### Data for this exercise
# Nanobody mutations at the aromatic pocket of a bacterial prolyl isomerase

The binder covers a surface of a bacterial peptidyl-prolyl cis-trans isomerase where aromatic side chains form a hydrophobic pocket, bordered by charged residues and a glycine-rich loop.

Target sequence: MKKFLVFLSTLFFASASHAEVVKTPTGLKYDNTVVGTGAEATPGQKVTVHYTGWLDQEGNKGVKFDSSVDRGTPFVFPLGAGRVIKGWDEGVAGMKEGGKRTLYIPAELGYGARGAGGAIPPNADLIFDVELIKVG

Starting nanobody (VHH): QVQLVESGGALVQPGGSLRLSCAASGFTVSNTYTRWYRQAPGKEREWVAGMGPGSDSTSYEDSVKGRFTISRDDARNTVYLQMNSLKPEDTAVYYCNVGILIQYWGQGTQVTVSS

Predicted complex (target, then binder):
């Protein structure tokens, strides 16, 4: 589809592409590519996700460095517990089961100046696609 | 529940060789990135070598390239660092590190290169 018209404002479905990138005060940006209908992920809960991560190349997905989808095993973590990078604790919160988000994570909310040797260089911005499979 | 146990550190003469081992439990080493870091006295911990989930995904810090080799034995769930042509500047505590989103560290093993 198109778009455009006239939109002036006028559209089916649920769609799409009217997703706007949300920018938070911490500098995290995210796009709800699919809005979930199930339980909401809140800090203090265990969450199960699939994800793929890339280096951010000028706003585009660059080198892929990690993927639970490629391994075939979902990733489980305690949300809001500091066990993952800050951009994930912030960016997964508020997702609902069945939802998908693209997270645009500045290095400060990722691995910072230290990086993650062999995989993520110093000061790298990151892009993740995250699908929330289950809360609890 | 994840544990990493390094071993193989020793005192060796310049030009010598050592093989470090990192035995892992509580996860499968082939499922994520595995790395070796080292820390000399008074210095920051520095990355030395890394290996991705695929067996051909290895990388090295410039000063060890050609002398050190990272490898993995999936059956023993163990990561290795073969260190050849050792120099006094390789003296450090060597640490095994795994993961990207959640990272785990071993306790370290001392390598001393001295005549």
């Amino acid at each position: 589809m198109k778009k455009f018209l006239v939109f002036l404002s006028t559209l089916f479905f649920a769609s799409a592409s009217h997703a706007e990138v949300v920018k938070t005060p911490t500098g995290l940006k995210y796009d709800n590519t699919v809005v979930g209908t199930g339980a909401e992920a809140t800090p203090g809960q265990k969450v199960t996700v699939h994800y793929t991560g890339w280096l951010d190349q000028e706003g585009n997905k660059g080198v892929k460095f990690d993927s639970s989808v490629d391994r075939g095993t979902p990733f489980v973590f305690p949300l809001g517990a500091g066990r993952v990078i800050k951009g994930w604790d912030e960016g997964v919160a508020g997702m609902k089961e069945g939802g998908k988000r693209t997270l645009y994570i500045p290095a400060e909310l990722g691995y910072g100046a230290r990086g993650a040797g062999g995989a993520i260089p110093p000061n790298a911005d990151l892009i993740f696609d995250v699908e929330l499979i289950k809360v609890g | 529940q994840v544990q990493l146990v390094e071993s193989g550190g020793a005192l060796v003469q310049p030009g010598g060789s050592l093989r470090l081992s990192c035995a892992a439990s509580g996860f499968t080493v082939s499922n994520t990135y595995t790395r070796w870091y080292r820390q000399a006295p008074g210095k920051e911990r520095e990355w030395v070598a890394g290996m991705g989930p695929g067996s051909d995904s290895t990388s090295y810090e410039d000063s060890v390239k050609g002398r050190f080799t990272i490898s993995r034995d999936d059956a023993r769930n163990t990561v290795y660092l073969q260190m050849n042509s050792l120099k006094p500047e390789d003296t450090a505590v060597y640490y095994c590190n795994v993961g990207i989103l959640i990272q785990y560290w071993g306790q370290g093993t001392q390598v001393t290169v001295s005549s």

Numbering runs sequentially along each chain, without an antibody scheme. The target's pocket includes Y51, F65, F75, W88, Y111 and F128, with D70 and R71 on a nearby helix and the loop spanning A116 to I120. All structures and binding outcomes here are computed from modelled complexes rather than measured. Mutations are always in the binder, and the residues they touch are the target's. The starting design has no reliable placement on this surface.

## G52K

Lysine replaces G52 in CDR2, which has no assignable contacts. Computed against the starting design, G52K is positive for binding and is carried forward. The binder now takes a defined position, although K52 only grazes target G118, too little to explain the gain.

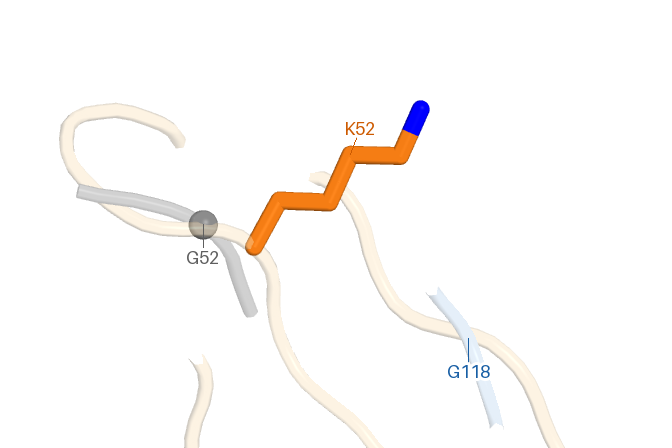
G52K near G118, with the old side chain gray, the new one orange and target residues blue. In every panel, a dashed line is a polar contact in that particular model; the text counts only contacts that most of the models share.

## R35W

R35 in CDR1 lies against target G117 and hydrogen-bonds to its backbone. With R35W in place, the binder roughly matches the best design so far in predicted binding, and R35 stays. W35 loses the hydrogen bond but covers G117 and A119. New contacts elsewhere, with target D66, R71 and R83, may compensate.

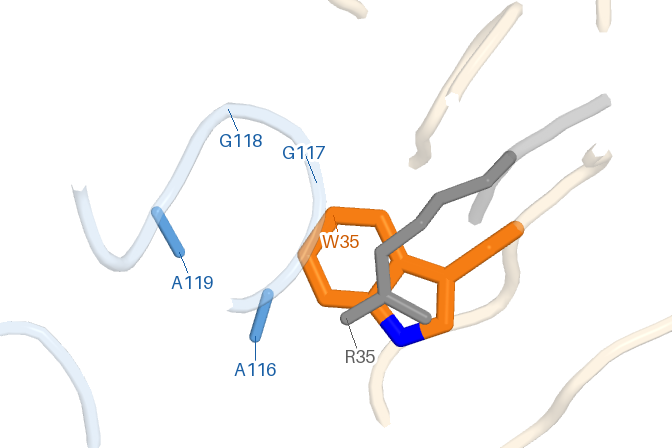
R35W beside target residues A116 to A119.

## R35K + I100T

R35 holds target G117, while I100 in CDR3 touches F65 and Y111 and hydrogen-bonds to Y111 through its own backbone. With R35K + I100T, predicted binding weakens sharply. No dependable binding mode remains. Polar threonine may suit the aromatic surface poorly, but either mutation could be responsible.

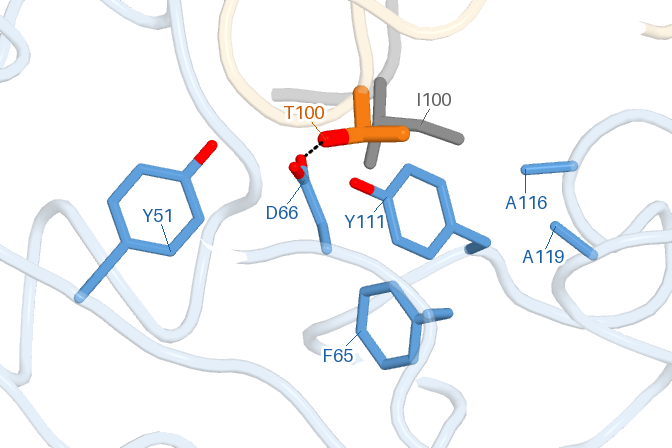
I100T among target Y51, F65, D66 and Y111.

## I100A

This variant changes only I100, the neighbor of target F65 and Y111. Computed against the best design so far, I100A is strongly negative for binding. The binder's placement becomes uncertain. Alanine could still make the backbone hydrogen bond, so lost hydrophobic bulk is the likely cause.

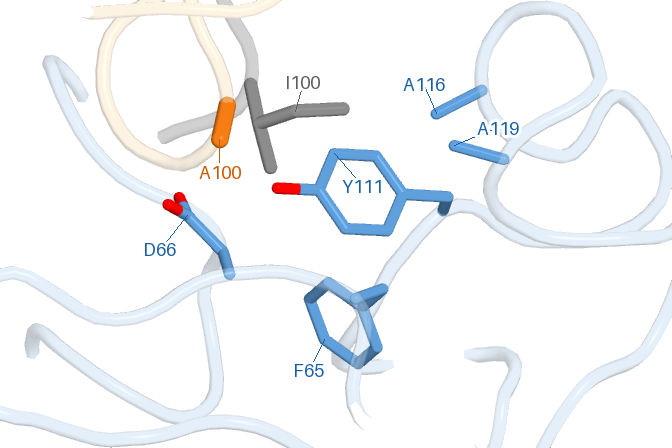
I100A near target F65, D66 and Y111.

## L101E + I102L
######
### Data for this exercise
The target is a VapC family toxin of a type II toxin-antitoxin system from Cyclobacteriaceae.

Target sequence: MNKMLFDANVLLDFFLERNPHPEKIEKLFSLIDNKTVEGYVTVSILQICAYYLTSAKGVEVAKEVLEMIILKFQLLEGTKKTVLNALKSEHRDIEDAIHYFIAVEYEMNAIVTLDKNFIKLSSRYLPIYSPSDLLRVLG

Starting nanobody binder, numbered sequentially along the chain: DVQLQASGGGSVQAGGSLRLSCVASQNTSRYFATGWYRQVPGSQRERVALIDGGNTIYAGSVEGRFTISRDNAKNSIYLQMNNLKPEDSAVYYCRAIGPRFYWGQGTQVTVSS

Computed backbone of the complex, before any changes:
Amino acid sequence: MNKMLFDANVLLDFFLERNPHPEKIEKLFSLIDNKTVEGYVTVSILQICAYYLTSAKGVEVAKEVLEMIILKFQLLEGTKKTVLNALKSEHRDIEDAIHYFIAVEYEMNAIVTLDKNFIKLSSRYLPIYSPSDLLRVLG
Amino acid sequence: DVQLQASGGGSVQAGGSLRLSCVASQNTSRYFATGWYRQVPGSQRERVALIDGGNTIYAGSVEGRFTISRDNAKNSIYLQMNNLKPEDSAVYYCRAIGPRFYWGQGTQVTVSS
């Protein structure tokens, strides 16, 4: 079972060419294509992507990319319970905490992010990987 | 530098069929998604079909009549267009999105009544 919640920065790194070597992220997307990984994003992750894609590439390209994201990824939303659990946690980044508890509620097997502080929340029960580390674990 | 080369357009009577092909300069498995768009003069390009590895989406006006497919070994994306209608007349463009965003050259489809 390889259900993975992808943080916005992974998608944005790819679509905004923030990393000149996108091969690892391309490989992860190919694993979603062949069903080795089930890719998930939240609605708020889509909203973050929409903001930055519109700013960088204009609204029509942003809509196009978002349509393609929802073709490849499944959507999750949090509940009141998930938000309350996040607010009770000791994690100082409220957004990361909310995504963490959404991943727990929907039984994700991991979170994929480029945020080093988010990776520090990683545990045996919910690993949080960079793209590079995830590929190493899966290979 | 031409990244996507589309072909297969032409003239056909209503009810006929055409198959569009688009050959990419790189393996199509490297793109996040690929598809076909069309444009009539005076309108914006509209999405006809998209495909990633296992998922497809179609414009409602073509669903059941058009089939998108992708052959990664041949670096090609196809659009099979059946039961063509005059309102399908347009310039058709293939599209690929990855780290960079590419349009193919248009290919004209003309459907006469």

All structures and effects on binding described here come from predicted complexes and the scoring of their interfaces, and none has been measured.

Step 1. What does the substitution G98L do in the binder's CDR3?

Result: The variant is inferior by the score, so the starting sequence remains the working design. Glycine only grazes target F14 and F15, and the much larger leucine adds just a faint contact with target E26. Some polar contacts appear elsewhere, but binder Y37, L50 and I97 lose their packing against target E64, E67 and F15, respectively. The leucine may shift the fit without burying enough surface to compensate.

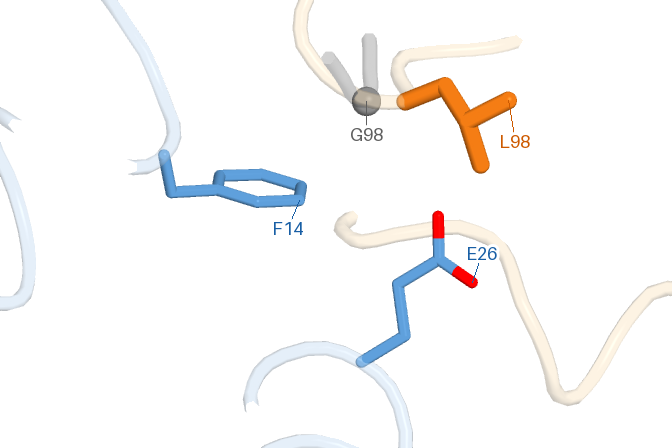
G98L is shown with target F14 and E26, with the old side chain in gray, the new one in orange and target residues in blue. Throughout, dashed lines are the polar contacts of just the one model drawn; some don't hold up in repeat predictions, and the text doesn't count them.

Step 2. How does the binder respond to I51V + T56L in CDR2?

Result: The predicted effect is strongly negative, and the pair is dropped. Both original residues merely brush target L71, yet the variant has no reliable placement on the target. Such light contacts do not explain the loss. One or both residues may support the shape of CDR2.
######
_What is required_
Output only the lines above from the line that holds "R35 holds target" through the line that holds "## L101E + I102L", both ends included, and exclude pictures.

_Answer box_
R35 holds target G117, while I100 in CDR3 touches F65 and Y111 and hydrogen-bonds to Y111 through its own backbone. With R35K + I100T, predicted binding weakens sharply. No dependable binding mode remains. Polar threonine may suit the aromatic surface poorly, but either mutation could be responsible.

I100T among target Y51, F65, D66 and Y111.

## I100A

This variant changes only I100, the neighbor of target F65 and Y111. Computed against the best design so far, I100A is strongly negative for binding. The binder's placement becomes uncertain. Alanine could still make the backbone hydrogen bond, so lost hydrophobic bulk is the likely cause.

I100A near target F65, D66 and Y111.

## L101E + I102L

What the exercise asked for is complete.